Back to our esteemed ambassador to the European Union. Even before he became one of the “Three Amigos”—alongside Energy Secretary Rick Perry and Kurt Volker, the special representative for the negotiations with Ukraine—Gordon Sondland had distinguished himself. He brought a certain, how should we say, casualness to his position. Sondland was a backslapping, first-name-basis sort of diplomat who frequently offered Oval Office meetings as something he could arrange and would give out the cell-phone numbers of American-government officials to foreign interests who wanted to connect with someone in the capital.

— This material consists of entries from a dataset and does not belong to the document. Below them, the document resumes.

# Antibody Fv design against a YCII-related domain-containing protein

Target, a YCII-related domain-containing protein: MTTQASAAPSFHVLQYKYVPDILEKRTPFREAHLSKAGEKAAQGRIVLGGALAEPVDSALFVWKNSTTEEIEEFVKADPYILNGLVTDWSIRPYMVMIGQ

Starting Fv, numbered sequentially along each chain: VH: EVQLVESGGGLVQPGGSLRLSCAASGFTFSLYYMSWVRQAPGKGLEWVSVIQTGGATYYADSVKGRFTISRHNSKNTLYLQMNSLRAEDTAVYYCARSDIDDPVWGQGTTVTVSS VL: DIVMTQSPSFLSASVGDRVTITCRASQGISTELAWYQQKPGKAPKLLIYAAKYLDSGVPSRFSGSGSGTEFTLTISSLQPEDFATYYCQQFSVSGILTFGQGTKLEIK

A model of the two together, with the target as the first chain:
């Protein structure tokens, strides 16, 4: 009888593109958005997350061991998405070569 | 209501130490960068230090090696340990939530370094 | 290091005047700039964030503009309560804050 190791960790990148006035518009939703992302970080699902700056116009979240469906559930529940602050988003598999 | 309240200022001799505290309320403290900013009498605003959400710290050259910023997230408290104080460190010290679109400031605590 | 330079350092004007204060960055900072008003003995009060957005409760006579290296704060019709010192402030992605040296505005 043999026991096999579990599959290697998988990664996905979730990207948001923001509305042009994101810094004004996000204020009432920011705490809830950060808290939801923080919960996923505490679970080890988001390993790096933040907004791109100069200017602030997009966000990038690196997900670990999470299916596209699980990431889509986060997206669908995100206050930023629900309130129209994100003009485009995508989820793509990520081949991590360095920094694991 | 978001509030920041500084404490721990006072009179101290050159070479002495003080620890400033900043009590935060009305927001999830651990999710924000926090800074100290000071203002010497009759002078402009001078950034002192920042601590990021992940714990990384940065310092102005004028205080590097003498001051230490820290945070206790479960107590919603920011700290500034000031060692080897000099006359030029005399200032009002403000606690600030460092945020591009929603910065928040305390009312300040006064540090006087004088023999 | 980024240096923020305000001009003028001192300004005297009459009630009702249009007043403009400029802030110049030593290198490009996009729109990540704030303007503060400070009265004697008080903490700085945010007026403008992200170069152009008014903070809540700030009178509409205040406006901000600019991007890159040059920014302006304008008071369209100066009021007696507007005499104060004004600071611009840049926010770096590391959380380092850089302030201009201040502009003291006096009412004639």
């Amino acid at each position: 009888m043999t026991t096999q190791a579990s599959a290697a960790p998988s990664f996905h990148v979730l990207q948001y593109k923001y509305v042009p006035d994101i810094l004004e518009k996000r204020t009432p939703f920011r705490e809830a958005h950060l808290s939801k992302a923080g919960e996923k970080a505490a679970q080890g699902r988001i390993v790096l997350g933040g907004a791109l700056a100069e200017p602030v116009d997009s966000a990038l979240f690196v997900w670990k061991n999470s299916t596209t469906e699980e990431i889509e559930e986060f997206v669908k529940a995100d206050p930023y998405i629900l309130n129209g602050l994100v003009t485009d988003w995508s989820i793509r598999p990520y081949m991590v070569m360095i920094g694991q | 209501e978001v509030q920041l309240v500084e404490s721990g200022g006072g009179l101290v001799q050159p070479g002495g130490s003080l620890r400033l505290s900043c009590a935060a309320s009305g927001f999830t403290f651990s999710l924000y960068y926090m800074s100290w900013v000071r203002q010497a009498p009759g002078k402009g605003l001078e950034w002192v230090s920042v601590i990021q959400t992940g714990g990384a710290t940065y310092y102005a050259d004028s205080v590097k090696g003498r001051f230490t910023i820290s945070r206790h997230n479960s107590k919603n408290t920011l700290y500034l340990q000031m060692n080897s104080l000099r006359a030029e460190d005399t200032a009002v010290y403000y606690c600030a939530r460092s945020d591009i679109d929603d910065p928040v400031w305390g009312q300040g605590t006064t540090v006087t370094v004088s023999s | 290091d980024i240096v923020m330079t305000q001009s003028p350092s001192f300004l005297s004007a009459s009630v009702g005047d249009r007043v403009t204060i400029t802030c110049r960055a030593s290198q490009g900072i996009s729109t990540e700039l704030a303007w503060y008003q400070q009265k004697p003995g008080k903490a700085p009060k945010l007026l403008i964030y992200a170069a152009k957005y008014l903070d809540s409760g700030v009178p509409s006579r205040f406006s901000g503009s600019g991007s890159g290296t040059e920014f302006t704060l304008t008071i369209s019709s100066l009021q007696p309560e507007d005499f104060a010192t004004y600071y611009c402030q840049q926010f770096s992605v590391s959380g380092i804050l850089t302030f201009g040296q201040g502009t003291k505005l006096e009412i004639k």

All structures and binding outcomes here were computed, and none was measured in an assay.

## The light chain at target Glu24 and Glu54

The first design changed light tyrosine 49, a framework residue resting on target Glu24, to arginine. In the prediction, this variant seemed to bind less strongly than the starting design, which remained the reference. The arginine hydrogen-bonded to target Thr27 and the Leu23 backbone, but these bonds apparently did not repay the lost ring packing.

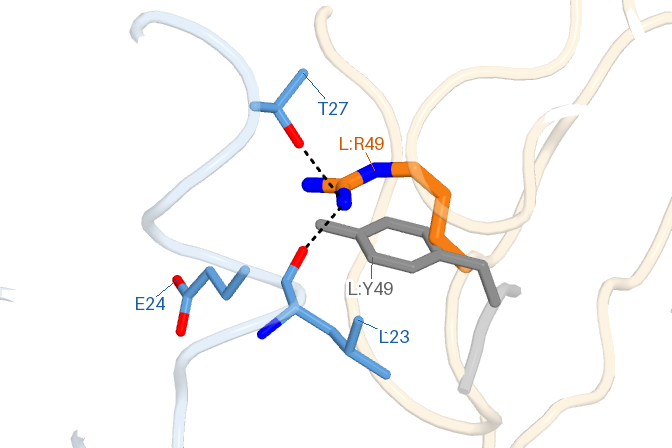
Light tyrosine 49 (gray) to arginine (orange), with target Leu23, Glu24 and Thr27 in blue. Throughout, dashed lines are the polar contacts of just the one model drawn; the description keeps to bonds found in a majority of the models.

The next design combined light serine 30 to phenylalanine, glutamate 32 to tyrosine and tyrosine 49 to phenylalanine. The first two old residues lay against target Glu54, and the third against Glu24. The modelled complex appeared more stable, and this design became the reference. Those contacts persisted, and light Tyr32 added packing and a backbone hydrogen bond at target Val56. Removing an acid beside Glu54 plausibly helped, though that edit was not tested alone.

Even if he hadn’t blundered into the Ukraine mess by doing the president’s nefarious bidding, Sondland would have been a standout for his plans for the ambassadorial residence. This wasn’t on the level of applying a lick of paint here and replacing a worn carpet there. This was a renovation that would make even his Über-master in Washington proud. Among the costs: almost $100,000 for a pergola, $13,000 for a Jacuzzi heater, $200,000 for a new kitchen, and $130,000 in bathroom renovations. That doesn’t include the $100,000 the State Department had to pay for hotel lodging for the Sondlands while the renovations were being done. (Weren’t donor-class ambassadors chosen in large part because they could pay for this sort of feckless decorating themselves?) That is all a sideline, however. For his gutless intrusions into the Ukraine affair, the man will always be thought of as a diplomatic disaster.
Ex-ambassador Gordon Sondland. That has a nice ring to it.